■ WHAT TO WORK ON: Pictures excluded, retype the lines from the one containing "Step 2 is LC" through the last line of the data below, both included.

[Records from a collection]

[Start of Attachment]

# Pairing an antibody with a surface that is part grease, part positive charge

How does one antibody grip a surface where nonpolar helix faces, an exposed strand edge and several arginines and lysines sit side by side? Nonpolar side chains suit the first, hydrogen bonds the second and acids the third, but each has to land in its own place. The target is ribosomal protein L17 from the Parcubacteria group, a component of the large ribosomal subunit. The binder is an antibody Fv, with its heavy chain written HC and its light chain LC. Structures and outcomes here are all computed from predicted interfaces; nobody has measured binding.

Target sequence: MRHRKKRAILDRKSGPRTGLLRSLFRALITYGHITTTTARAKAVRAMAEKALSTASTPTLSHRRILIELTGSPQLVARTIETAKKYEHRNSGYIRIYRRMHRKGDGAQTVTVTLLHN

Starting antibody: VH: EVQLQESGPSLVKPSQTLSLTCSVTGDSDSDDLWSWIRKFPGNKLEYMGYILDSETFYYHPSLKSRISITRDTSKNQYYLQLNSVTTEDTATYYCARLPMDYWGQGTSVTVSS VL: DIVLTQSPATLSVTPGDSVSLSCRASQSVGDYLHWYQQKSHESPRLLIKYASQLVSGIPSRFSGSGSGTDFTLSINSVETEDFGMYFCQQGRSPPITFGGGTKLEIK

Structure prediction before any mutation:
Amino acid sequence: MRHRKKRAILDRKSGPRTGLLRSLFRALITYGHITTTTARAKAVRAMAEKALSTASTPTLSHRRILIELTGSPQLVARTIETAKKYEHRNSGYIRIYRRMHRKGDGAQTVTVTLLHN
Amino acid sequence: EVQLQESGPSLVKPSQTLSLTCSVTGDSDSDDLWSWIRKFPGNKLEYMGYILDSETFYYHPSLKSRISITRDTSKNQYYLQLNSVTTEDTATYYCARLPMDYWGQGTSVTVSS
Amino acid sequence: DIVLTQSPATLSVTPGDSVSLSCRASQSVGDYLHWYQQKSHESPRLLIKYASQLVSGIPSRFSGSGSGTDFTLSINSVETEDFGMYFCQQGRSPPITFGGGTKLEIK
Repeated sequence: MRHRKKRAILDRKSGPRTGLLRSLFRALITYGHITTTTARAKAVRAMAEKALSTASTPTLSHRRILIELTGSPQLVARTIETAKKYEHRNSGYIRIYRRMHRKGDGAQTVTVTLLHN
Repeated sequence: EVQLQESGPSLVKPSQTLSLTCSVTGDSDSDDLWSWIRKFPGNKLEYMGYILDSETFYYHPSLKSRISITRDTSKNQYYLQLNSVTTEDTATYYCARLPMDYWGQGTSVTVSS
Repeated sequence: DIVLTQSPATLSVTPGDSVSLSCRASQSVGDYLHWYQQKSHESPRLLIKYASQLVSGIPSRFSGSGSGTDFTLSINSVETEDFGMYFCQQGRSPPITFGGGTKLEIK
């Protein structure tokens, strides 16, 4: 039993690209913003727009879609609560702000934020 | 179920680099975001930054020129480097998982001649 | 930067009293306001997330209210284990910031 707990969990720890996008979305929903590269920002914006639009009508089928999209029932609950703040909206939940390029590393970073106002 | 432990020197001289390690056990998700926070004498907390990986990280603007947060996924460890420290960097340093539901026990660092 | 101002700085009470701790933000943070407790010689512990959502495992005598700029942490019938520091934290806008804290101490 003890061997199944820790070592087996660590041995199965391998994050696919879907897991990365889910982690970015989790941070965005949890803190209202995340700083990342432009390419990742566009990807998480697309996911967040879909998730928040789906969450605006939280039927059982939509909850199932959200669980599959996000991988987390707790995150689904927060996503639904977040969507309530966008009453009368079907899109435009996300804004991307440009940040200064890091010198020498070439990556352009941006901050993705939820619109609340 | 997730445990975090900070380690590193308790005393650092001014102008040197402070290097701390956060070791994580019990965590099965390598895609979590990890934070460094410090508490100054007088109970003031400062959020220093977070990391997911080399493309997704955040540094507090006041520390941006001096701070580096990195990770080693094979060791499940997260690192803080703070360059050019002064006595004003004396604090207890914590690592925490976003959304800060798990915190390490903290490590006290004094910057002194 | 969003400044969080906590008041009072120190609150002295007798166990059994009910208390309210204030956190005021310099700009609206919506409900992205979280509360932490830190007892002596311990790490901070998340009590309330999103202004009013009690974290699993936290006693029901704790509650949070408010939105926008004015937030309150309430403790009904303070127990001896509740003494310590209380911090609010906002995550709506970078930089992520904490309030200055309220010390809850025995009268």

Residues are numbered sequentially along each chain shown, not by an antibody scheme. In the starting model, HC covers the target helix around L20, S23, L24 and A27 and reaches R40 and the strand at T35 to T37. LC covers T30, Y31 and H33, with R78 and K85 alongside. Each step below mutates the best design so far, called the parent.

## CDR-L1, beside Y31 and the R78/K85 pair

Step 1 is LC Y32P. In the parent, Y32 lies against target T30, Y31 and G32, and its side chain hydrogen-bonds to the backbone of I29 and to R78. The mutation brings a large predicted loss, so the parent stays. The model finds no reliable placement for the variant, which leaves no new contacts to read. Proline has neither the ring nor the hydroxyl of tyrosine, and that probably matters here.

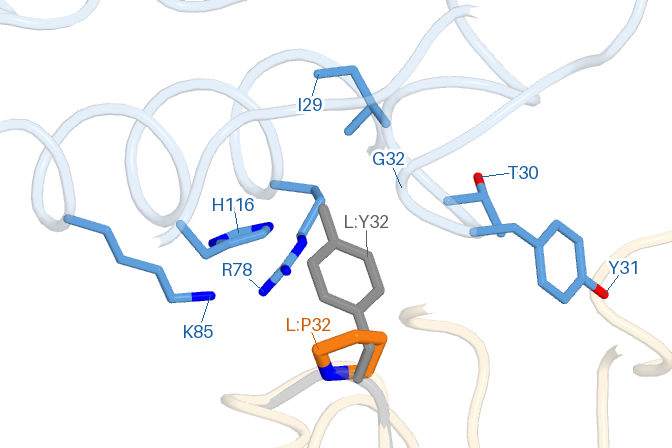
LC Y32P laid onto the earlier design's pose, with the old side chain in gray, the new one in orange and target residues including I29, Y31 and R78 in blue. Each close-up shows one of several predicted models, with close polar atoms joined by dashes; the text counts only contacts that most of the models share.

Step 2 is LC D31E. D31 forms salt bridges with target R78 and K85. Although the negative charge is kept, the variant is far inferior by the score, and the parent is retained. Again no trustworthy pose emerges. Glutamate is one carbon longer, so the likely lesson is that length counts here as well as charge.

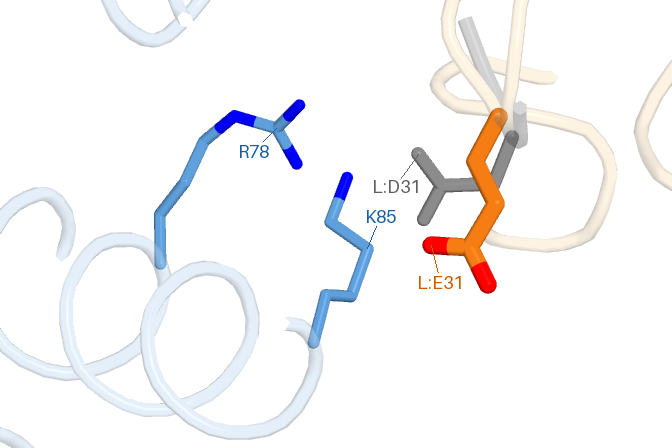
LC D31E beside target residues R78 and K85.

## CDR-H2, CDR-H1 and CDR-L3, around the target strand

[End of Attachment]

■ SOLUTION FOR THIS EXERCISE:
Step 2 is LC D31E. D31 forms salt bridges with target R78 and K85. Although the negative charge is kept, the variant is far inferior by the score, and the parent is retained. Again no trustworthy pose emerges. Glutamate is one carbon longer, so the likely lesson is that length counts here as well as charge.

LC D31E beside target residues R78 and K85.

## CDR-H2, CDR-H1 and CDR-L3, around the target strand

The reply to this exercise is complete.